Exercise goal: Look through the data below for the line with "Isoleucine 57 to glutamate, shown", and transcribe it exactly together with each line after it up to and including the line with "5. The verdict". Give nothing else.

Items listed in a dataset:
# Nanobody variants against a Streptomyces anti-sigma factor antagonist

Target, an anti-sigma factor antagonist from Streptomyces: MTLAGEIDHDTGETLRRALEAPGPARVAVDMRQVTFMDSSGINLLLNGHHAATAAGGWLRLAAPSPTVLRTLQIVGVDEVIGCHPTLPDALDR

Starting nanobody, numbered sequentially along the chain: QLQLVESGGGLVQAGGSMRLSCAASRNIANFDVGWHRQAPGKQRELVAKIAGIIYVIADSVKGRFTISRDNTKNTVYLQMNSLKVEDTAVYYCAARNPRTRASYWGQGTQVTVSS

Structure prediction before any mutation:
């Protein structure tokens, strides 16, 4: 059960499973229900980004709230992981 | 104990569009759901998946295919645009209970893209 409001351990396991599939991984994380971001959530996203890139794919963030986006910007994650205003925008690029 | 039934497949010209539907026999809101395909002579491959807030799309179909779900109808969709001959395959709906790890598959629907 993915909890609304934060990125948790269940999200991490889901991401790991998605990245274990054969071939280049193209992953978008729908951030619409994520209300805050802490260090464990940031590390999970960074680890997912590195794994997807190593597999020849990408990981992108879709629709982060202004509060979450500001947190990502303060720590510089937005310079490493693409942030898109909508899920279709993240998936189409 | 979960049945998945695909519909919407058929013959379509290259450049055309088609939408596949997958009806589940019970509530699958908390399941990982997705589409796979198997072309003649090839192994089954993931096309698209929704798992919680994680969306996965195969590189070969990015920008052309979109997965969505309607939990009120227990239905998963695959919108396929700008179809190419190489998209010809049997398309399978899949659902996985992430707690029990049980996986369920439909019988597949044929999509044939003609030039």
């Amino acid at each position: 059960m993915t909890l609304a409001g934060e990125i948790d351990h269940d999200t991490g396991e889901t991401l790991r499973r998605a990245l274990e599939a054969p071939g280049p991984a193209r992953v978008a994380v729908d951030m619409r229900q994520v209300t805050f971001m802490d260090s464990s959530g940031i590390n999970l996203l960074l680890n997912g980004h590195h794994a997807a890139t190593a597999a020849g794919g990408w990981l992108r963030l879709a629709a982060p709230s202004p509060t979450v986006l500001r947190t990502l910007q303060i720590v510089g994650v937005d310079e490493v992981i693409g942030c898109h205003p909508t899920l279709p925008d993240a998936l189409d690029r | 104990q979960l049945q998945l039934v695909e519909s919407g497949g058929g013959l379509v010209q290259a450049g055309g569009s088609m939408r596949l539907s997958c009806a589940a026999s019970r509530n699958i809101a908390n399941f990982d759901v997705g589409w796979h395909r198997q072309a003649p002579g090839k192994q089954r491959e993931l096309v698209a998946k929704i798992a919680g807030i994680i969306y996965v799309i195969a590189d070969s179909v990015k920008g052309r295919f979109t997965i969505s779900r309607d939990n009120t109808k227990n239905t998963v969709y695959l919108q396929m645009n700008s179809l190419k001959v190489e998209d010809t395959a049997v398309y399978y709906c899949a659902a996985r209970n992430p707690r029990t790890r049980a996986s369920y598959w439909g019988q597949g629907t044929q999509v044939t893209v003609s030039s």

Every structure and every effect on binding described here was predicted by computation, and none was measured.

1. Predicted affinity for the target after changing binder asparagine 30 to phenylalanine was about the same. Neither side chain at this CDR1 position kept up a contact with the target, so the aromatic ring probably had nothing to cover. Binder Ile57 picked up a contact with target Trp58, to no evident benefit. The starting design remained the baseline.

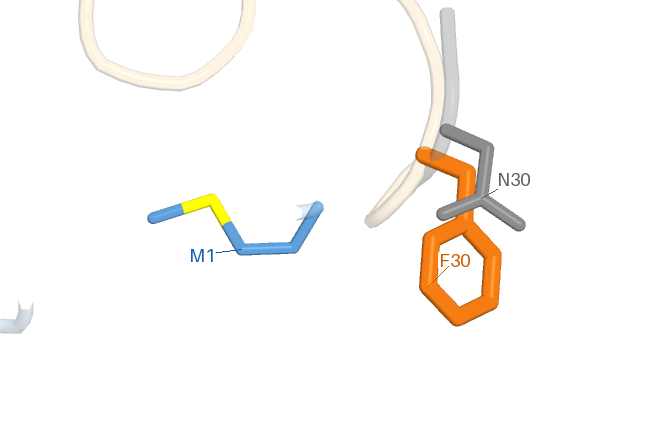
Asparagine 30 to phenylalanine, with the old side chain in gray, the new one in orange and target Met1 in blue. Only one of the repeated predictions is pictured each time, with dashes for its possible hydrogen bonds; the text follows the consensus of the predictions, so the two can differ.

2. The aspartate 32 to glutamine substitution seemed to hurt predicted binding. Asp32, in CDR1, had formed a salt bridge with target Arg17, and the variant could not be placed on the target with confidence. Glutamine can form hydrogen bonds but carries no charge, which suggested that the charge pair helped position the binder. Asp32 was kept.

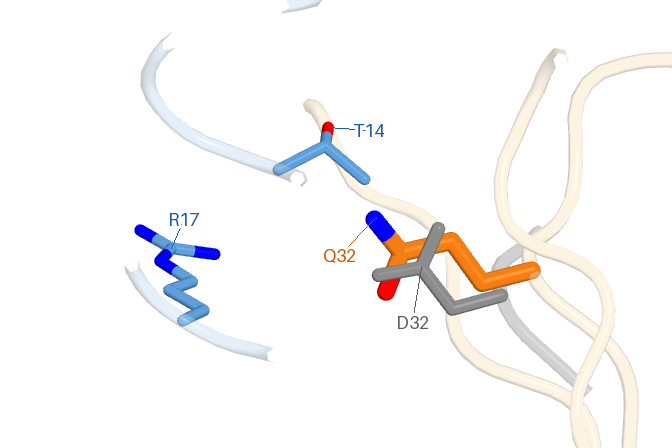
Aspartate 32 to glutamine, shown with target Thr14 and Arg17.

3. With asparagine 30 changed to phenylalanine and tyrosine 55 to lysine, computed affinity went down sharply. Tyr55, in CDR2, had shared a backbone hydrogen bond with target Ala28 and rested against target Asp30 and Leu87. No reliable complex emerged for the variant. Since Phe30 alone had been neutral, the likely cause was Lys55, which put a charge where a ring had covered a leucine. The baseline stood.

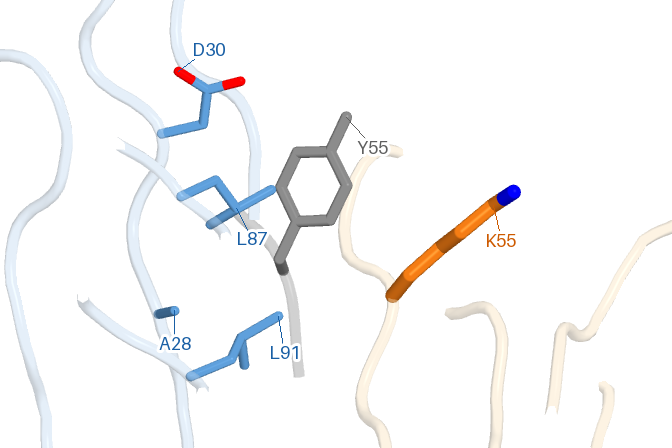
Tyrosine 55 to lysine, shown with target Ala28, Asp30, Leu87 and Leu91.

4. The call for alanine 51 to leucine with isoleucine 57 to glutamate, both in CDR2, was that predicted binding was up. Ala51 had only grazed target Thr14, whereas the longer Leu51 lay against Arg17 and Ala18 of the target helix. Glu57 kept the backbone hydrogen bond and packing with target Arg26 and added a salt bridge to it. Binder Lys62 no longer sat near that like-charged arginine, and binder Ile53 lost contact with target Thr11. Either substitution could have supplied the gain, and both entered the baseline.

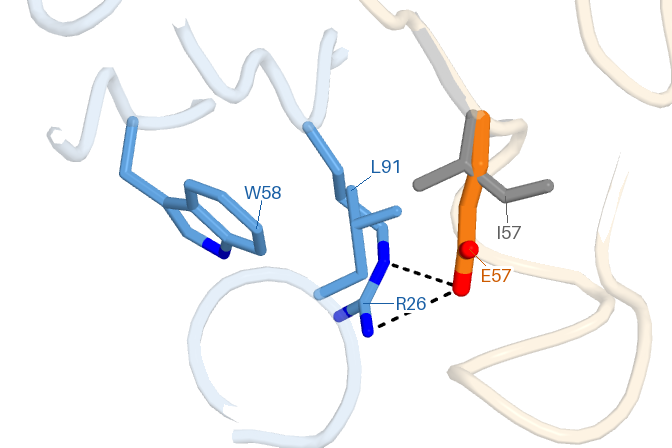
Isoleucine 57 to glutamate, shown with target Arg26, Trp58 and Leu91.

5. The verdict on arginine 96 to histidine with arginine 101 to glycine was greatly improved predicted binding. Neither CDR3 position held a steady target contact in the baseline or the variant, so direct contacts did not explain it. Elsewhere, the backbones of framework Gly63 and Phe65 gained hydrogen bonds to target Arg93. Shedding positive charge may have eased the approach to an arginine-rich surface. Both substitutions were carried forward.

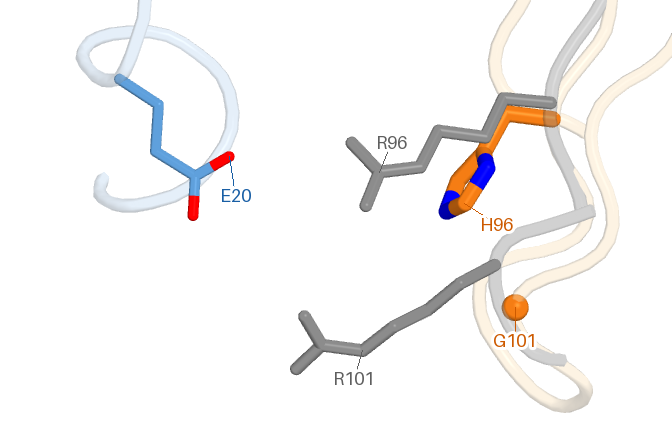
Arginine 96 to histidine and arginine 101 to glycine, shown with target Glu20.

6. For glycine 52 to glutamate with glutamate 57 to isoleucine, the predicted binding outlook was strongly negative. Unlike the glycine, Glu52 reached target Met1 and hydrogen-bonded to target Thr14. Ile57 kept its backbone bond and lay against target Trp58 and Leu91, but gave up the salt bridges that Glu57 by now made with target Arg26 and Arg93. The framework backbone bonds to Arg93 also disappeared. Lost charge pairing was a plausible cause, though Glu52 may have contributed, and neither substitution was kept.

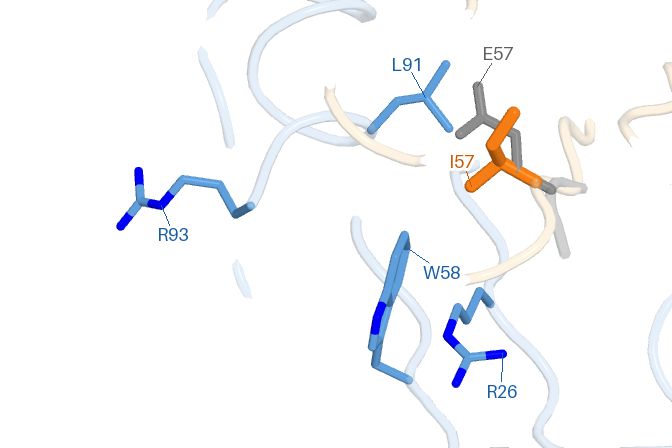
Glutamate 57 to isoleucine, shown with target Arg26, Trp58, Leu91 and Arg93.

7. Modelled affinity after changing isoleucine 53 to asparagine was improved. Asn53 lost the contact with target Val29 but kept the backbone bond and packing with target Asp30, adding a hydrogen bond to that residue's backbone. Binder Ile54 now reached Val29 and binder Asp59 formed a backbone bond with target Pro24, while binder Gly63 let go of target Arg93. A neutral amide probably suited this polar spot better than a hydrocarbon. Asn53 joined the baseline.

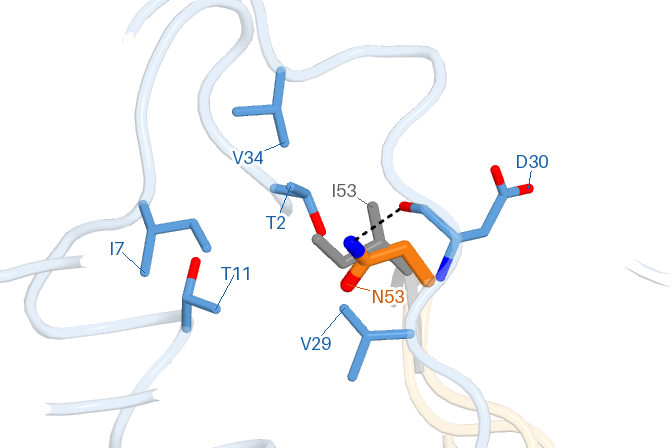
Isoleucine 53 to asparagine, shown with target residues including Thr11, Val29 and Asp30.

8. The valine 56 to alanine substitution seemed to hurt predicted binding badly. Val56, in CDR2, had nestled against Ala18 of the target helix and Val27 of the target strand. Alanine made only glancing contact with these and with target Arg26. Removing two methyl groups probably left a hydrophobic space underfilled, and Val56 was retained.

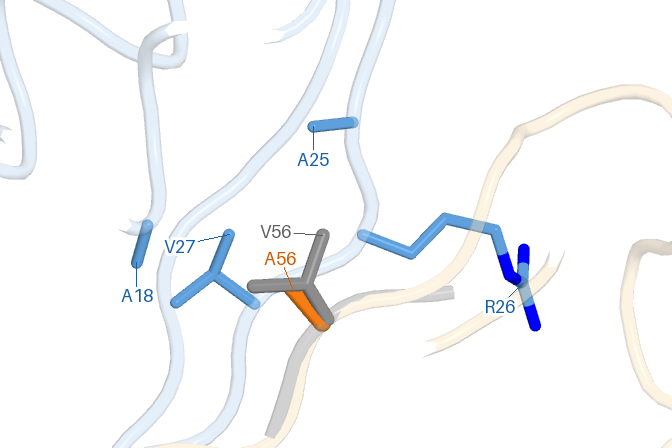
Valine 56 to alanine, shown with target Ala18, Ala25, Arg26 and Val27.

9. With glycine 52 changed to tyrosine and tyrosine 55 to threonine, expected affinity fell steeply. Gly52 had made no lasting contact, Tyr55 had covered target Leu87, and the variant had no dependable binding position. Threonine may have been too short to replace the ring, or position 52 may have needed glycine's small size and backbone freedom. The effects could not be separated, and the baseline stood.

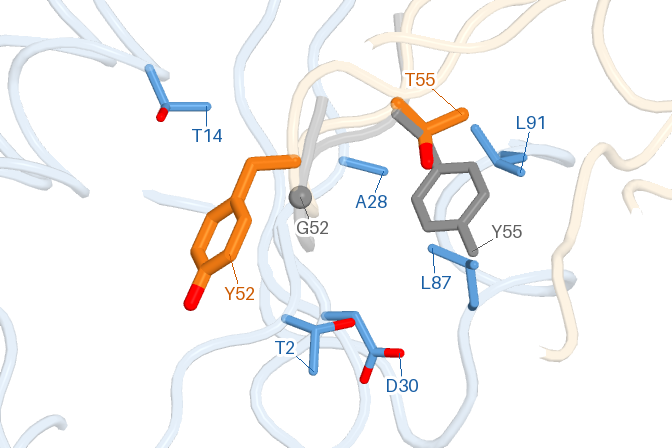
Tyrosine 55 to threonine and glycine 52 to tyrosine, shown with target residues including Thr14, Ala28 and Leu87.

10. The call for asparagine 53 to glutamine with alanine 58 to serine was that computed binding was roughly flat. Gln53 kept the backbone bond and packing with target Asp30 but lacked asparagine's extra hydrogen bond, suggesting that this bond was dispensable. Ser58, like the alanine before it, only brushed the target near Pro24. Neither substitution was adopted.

==

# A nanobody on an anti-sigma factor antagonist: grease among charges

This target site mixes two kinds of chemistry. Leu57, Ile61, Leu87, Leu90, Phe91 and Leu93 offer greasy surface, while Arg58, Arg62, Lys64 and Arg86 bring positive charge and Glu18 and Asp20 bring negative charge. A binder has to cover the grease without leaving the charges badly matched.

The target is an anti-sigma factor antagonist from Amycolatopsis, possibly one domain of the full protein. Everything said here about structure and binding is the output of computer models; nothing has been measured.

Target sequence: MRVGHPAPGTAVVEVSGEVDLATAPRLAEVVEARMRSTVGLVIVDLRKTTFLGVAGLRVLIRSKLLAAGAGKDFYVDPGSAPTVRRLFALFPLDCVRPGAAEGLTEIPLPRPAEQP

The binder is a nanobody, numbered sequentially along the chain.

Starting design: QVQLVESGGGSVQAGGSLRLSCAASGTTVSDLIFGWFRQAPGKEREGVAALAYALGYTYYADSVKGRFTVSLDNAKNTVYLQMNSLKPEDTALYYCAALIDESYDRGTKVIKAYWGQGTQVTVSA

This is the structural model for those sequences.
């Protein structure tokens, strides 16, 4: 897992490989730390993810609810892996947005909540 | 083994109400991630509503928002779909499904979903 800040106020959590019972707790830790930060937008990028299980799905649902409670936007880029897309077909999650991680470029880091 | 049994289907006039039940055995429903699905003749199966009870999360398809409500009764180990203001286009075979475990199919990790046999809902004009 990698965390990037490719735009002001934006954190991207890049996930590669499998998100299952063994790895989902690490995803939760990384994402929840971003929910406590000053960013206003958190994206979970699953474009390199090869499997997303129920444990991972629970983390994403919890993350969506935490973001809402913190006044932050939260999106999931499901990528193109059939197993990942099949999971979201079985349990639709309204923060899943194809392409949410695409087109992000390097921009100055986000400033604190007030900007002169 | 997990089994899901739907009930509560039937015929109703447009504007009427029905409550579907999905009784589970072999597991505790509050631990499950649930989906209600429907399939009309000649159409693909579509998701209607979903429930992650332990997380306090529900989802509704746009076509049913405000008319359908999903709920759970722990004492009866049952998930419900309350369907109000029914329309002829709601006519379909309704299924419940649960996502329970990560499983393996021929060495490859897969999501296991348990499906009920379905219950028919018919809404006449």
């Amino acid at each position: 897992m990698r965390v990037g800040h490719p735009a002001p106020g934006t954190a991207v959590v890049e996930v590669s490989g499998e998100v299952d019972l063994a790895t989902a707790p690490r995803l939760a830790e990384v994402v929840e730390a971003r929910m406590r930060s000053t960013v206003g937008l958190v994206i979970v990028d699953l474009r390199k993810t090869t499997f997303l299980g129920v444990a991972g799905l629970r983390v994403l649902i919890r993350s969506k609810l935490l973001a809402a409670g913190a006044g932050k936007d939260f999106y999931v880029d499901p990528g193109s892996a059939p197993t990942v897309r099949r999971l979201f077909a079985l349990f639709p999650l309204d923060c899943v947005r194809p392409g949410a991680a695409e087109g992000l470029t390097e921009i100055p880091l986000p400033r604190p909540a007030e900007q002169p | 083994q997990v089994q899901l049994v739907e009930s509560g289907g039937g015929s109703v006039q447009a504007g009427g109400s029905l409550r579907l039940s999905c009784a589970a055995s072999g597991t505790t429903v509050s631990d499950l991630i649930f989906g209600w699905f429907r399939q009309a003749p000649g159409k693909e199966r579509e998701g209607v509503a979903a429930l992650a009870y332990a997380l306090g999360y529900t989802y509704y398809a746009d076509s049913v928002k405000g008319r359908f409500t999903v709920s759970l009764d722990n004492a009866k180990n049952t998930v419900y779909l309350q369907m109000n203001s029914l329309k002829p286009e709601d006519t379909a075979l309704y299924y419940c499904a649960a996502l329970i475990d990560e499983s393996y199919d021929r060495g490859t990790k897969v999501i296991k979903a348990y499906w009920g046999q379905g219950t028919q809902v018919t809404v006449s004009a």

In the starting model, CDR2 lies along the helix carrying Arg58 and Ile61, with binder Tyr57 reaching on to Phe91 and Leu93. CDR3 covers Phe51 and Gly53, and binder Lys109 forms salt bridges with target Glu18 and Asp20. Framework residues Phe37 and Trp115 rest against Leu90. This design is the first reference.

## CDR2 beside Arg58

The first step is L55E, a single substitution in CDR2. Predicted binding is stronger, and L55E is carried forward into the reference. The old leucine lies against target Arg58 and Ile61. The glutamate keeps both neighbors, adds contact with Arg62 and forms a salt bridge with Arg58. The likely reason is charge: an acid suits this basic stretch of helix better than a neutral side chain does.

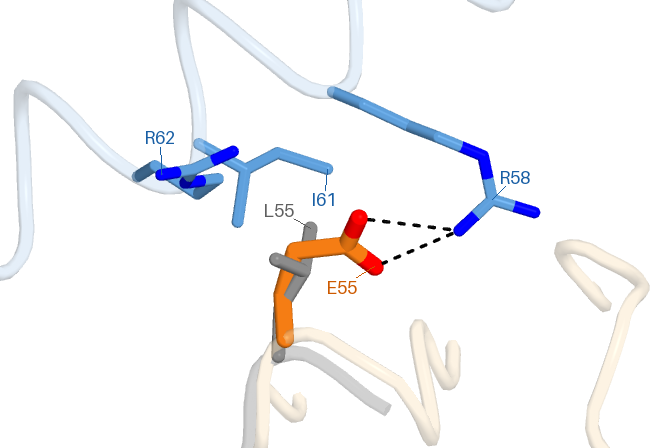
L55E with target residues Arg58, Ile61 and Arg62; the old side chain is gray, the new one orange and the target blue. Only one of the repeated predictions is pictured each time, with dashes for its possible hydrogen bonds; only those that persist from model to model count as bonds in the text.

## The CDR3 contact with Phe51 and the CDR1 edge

Solution to this exercise:
Isoleucine 57 to glutamate, shown with target Arg26, Trp58 and Leu91.

5. The verdict on arginine 96 to histidine with arginine 101 to glycine was greatly improved predicted binding. Neither CDR3 position held a steady target contact in the baseline or the variant, so direct contacts did not explain it. Elsewhere, the backbones of framework Gly63 and Phe65 gained hydrogen bonds to target Arg93. Shedding positive charge may have eased the approach to an arginine-rich surface. Both substitutions were carried forward.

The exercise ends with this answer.